The yodl program is a single-pass interpreter of its input files. The program does not build an internal data representation of the text and commands that it encounters; therefore, all actions must be completed in one pass. The basic way by which yodl does this, is by reading input, taking actions and possibly `pushing back' information on the input. This is best illustrated with an example. Given the code,
DEFINESYMBOL(sym)

IFDEF(sym)
    (Symbol sym is defined!
     DEFINEMACRO(testmac)(0)(Testmac now stands for one thing.)
    )
    (Symbol sym is not defined!
     DEFINEMACRO(testmac)(0)(Testmac now stands for another thing.)
    )
    
testmac()

yodl will take the following actions:

  • The DEFINESYMBOL command updates an internal table of symbols, no other action is necessary here.

  • When the IFDEF command is parsed, yodl eats up all of the necessary parts from the input: the keyword itself, and three parameter lists. The IFDEF test obviously yields `true', and therefore yodl `pushes back' the true-list

    Symbol sym is defined!
    DEFINEMACRO(testmac)(0)(Testmac now stands for one thing.)
    

  • Next, yodl sees normal text (Symbol sym is etc.). This is sent to the output file.

  • After this, the DEFINEMACRO statement is seen, which defines testmac() as a placeholder for one thing.

  • Finally, testmac() is seen. The parser recognizes a user-defined macro having no arguments, which conforms to the definition. The text

    Testmac now stands for one thing.
    

    is pushed back.

  • Finally, yodl reads this last string from its input and sends it to the output.

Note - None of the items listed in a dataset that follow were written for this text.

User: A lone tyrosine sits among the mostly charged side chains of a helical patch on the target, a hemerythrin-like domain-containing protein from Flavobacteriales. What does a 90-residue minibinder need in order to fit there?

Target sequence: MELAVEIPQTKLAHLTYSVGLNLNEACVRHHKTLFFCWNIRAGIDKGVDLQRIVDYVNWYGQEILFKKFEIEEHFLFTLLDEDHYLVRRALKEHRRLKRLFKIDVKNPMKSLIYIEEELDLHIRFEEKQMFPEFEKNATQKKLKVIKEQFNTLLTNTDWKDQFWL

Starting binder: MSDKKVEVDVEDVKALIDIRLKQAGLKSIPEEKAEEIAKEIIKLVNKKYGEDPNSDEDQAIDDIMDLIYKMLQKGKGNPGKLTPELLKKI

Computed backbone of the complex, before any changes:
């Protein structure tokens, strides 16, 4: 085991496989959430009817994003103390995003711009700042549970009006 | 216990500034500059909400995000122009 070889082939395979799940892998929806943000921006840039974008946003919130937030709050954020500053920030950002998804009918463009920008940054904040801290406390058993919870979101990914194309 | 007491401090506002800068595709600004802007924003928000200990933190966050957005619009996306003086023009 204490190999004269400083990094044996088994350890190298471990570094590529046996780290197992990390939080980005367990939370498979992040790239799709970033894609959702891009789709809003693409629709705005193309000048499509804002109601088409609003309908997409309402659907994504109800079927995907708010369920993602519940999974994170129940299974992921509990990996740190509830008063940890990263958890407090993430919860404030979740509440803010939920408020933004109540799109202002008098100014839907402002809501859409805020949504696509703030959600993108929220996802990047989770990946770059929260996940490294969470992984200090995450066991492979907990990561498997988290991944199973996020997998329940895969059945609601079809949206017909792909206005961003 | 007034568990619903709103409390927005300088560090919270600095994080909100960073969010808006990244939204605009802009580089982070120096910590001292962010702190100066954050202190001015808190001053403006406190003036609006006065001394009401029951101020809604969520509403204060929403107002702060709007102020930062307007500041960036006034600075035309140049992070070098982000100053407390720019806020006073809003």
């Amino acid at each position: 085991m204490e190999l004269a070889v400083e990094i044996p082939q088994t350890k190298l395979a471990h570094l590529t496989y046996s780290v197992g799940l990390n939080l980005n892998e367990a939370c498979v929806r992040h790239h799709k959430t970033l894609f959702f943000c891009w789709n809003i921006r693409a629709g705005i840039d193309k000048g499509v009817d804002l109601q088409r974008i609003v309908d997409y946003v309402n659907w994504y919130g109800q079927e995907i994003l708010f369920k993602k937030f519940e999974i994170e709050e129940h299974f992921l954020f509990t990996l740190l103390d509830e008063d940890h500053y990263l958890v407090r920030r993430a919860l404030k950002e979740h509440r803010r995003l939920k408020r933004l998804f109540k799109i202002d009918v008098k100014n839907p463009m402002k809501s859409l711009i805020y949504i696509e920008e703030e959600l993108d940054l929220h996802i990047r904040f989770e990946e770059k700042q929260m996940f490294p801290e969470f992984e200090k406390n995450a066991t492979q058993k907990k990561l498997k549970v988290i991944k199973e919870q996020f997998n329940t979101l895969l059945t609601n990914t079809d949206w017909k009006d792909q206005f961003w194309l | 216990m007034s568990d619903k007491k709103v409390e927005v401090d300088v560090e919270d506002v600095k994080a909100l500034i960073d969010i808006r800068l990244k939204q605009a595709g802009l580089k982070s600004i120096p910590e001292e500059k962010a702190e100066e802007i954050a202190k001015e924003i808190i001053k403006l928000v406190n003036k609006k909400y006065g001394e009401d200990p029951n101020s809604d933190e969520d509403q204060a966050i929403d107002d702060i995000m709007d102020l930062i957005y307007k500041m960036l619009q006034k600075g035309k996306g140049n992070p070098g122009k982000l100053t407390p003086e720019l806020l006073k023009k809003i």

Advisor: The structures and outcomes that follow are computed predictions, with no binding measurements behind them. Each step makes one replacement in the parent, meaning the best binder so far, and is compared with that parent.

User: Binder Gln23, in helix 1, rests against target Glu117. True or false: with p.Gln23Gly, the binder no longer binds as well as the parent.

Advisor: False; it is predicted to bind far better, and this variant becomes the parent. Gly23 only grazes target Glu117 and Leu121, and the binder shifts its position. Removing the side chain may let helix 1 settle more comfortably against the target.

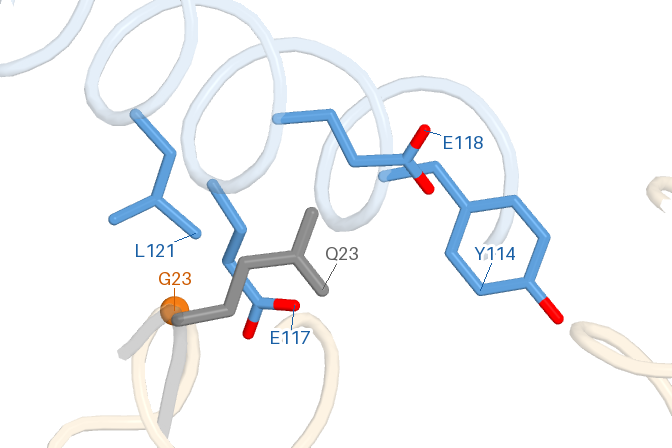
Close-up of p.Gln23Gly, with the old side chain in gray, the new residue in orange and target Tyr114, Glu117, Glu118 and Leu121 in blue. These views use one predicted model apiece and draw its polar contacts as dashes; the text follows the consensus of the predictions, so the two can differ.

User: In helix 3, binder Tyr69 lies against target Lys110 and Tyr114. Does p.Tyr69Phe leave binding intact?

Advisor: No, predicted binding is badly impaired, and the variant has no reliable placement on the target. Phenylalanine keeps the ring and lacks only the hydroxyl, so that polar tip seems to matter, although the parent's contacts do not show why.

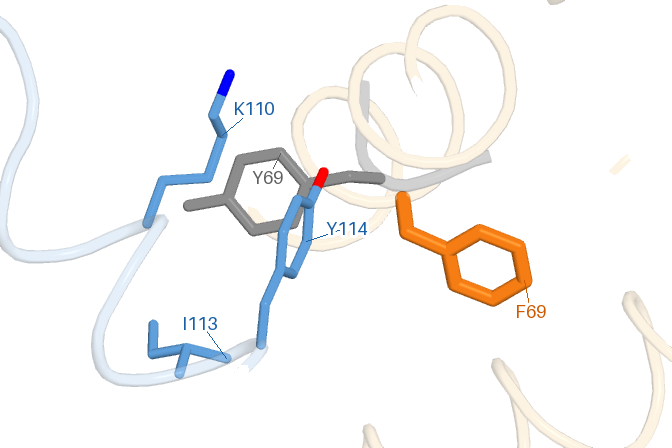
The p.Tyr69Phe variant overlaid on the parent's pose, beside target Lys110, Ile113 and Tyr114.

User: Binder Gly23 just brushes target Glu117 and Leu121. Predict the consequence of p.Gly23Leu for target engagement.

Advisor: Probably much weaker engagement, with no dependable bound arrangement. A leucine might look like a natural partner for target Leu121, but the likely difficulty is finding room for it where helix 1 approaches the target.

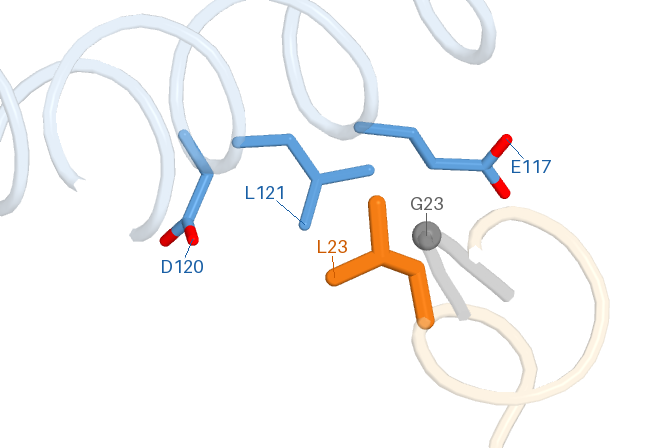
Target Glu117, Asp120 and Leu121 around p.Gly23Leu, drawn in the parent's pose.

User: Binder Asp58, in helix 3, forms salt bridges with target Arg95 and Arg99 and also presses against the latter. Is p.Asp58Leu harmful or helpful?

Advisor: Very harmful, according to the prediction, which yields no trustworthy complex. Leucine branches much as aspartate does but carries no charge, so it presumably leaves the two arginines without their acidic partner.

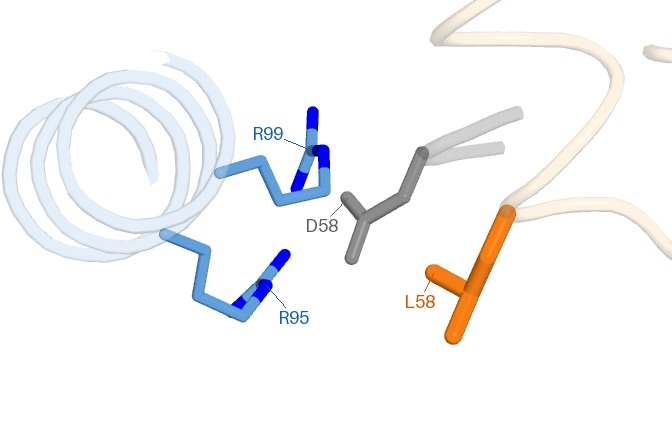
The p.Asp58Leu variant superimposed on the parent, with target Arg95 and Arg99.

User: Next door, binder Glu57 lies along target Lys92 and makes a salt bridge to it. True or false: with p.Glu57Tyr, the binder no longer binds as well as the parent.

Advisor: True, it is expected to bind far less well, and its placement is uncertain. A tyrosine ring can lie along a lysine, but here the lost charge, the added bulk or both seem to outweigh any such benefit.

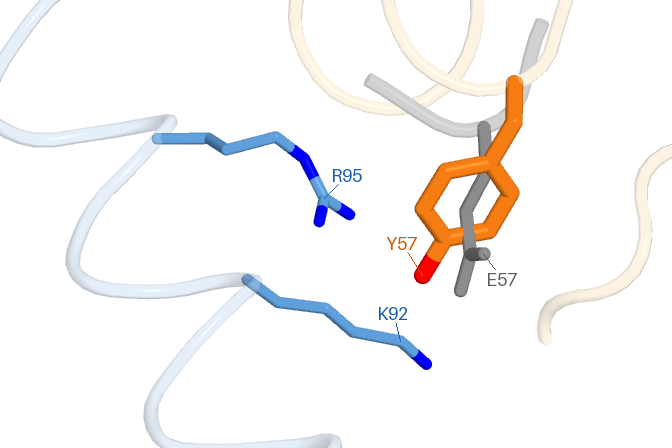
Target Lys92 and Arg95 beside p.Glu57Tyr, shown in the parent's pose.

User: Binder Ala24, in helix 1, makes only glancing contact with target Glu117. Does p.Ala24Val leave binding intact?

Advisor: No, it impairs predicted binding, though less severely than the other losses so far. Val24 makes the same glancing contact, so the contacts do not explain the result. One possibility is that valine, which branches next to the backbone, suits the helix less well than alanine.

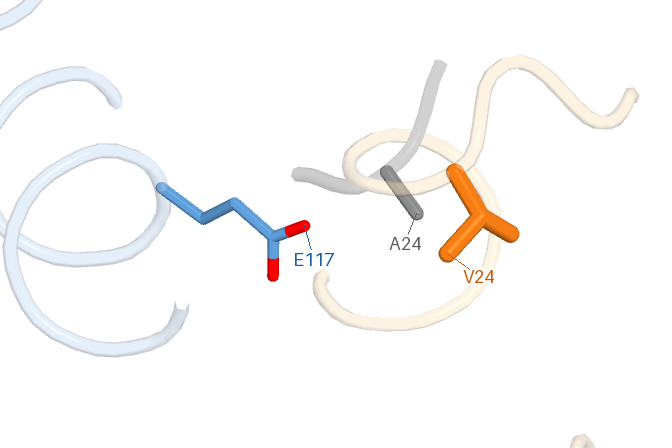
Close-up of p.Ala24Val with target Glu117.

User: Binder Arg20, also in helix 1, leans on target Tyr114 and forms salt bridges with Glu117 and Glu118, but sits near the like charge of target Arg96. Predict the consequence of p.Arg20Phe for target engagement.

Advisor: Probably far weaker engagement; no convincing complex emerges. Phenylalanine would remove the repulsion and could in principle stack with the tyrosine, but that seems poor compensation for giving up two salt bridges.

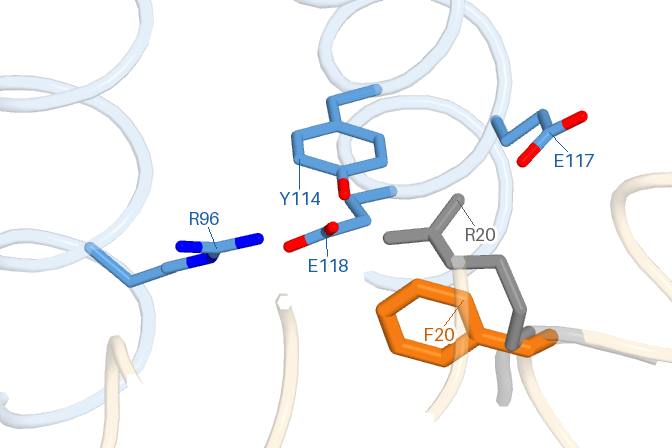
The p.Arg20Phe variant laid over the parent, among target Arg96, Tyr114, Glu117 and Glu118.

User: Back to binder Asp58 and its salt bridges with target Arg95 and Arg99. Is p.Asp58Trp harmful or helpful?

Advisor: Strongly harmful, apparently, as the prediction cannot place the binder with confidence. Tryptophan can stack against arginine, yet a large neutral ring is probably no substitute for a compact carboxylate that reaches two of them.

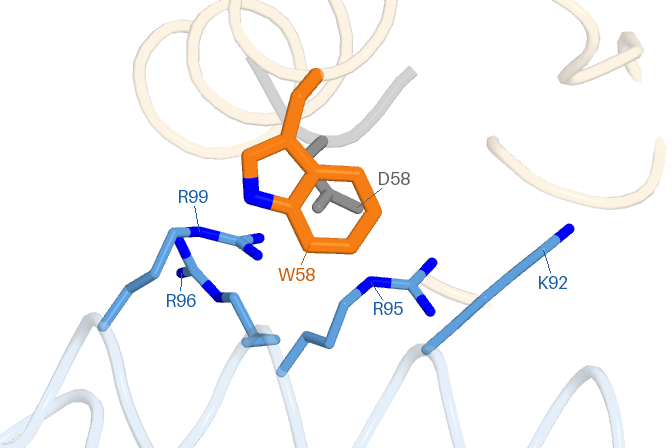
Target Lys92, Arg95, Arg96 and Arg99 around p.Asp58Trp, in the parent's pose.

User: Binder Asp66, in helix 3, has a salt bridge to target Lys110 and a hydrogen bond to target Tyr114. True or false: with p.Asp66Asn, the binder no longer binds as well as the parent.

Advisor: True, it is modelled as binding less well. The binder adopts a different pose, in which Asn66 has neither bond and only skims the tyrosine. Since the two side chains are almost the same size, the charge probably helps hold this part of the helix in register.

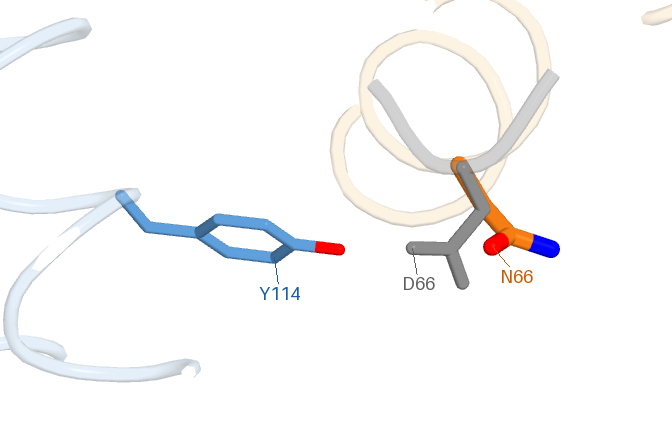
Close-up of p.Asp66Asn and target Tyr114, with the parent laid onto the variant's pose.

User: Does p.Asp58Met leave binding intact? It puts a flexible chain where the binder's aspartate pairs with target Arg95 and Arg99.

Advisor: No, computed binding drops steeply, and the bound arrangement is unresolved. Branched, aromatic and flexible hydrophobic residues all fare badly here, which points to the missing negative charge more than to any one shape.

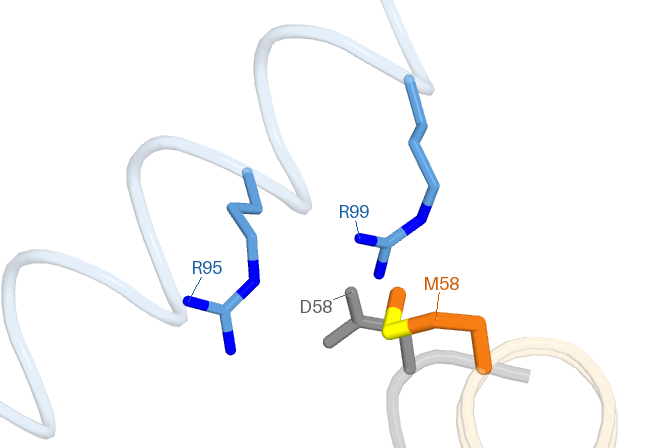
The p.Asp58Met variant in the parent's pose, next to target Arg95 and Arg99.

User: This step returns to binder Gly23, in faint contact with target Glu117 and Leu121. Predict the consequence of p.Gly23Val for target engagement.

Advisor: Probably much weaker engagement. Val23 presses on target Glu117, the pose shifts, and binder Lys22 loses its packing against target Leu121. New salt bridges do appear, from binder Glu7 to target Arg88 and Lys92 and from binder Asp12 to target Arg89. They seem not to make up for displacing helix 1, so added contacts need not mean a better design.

  • The most complex part of the program is therefore the tokenizer (lexical analyzer): that part is responsible for matching tokens such as identifiers in the input, and for pushing back text. The pushing back is implemented as a relocatable buffer, which is expanded as text is pushed into it and which shrinks as the lexical analyzer processes input. I already achieved about 100% speed gain by optimizing the tokenizer, but this implementation can still be somewhat of a CPU hog. (But hey, premature optimzation is the root of all evil, says D.E. Knuth. So why optimize, as long as you don't know whether you're being premature about it?)

    The lexical analyzer is furthermore responsible for the line continuation feature (see section ??) and for the SUBST mechanism (see section ??). These mechanisms are also implemented with the push-back method.